Flagstaff Animal Control Officer John Kachemkwik dismissed Lamb’s complaint.
“That’s what leash laws are for,” he said. “As for housecats roaming at night, they’re on their own.”
LACK OF DEEP SNOW
The dry winter has disrupted the normal hunting pattern for wolves, who take advantage of deep snow to catch deer and elk.
Instead, say biologists, they appear to be drawn to the colder climate of the North Rim, which still has a snowpack.
Thorpe warned, however, that he has heard from a friend of his neighbor’s plumber that Mexican gray wolves are especially fond of chihuahuas and likely to linger in Flagstaff.

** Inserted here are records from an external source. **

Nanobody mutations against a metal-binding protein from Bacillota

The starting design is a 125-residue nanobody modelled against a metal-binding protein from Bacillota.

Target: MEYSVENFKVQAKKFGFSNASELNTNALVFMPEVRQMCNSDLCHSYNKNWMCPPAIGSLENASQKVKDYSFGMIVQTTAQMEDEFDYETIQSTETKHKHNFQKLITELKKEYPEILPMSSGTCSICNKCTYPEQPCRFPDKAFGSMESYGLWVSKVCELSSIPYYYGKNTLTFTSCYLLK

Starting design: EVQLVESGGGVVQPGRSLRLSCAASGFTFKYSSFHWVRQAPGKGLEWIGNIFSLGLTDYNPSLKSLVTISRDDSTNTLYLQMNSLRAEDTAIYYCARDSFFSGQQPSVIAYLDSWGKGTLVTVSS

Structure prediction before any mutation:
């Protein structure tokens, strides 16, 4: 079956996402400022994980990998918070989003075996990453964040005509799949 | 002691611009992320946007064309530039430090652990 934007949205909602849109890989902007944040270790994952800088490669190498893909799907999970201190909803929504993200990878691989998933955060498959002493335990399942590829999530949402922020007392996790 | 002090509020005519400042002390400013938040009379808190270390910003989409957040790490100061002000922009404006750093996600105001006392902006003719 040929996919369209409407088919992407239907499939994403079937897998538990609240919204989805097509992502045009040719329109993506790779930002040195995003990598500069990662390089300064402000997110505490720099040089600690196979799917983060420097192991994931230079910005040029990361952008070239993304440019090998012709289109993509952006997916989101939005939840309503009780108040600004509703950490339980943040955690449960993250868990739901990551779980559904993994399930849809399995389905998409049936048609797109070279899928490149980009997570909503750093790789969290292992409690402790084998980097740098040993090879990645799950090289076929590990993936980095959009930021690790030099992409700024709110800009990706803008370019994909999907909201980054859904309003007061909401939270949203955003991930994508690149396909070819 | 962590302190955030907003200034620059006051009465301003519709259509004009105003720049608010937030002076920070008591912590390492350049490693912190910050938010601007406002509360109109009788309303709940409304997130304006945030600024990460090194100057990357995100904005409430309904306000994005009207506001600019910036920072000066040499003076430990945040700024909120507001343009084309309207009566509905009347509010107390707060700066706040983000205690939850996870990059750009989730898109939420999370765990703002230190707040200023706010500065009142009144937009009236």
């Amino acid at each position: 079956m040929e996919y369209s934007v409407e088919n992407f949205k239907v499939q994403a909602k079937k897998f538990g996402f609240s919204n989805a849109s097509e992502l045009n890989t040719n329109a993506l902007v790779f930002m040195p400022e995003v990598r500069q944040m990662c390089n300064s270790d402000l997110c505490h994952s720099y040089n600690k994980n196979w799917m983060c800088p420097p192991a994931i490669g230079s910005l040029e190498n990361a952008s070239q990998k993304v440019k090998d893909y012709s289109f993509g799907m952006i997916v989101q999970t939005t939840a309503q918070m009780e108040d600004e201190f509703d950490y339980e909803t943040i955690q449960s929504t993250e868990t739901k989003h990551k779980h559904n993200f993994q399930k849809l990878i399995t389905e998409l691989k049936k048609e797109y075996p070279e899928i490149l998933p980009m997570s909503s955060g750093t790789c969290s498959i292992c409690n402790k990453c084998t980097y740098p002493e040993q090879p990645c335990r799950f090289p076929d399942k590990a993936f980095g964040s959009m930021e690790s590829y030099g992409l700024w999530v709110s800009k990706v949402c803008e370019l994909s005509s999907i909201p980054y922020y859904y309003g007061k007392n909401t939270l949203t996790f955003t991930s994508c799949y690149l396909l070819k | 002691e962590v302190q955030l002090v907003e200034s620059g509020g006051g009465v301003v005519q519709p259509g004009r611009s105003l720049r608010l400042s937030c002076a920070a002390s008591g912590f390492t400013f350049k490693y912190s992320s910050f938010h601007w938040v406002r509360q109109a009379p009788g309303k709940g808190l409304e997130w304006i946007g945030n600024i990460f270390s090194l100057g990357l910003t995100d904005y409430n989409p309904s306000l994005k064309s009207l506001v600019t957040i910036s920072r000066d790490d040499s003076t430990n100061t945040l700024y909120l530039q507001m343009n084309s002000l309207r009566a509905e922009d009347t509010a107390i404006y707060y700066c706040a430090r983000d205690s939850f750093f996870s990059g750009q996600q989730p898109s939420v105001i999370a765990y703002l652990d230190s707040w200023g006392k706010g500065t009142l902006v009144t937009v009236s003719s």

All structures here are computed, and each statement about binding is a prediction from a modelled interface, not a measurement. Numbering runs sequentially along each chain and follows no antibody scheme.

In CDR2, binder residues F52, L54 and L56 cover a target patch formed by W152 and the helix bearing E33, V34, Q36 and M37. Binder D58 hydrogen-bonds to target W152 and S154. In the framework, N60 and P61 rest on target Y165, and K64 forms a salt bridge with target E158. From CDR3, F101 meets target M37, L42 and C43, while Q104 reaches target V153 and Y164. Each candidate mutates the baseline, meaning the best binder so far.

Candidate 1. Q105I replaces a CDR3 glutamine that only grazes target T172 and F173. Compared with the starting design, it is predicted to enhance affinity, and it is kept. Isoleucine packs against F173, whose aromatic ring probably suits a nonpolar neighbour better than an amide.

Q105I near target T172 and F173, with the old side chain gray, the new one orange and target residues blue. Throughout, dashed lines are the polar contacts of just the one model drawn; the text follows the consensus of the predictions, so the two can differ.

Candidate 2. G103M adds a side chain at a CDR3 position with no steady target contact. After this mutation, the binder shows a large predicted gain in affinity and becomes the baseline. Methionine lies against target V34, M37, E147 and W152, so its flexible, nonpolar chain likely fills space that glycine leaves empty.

“Mabye someone posted it on Facebook,” Thorpe said when pressed for his source.
Wolf advocates, however, said the sanctuary agreement meant the wolves had the equivalent of amnesty and could not be persecuted for their choice of prey.
“Wolves have the same rights to a varied diet as people do,” said Mandy Beach, a spokesperson for the Sierra Club’s Grand Canyon Chapter. “We need to be accommodating to all of God’s creatures,”
Thorpe, however, said he will introduce a bill to require the Flagstaff Unified School District to start building cages around bus stops to protect schoolchildren, similar to what other municipalities have done in New Mexico.
“I’d require the bus driver to be armed, too, except the council has declared school buses to be gun-free zones,” Thorpe said.
Shelly Wool, a spokesperson with Arizona Game and Fish, says her agency is not pleased, either. She said game wardens are examining ways to stop the wolves before they make it into the Flagstaff sanctuary zone.
One idea being floated is a corridor in which it would be legal to hunt the lobos. Wool said the wolves would be like sitting ducks if forced into the Pumphouse Wash Natural Area near Kachina Village, where the landscape could sandwich them between the interstate and neighborhoods.
“No agency has the right or moral authority to supersede Game and Fish when it comes to animal management,” Wool explained. “Besides, the wolves are competing with hunters for elk and deer, and that is costing us a lot of money in license tags.”
Beach, however, said the Sierra Club has already established a Sanctuary City Compensation Fund, which would pay pet owners as well as Game and Fish for any loss of dogs or game species, respectively.
“We’re not sure how they’re going to get across the Grand Canyon,” Beach added. “Maybe that tramway corridor down to the Confluence will be ready — by next April 1.”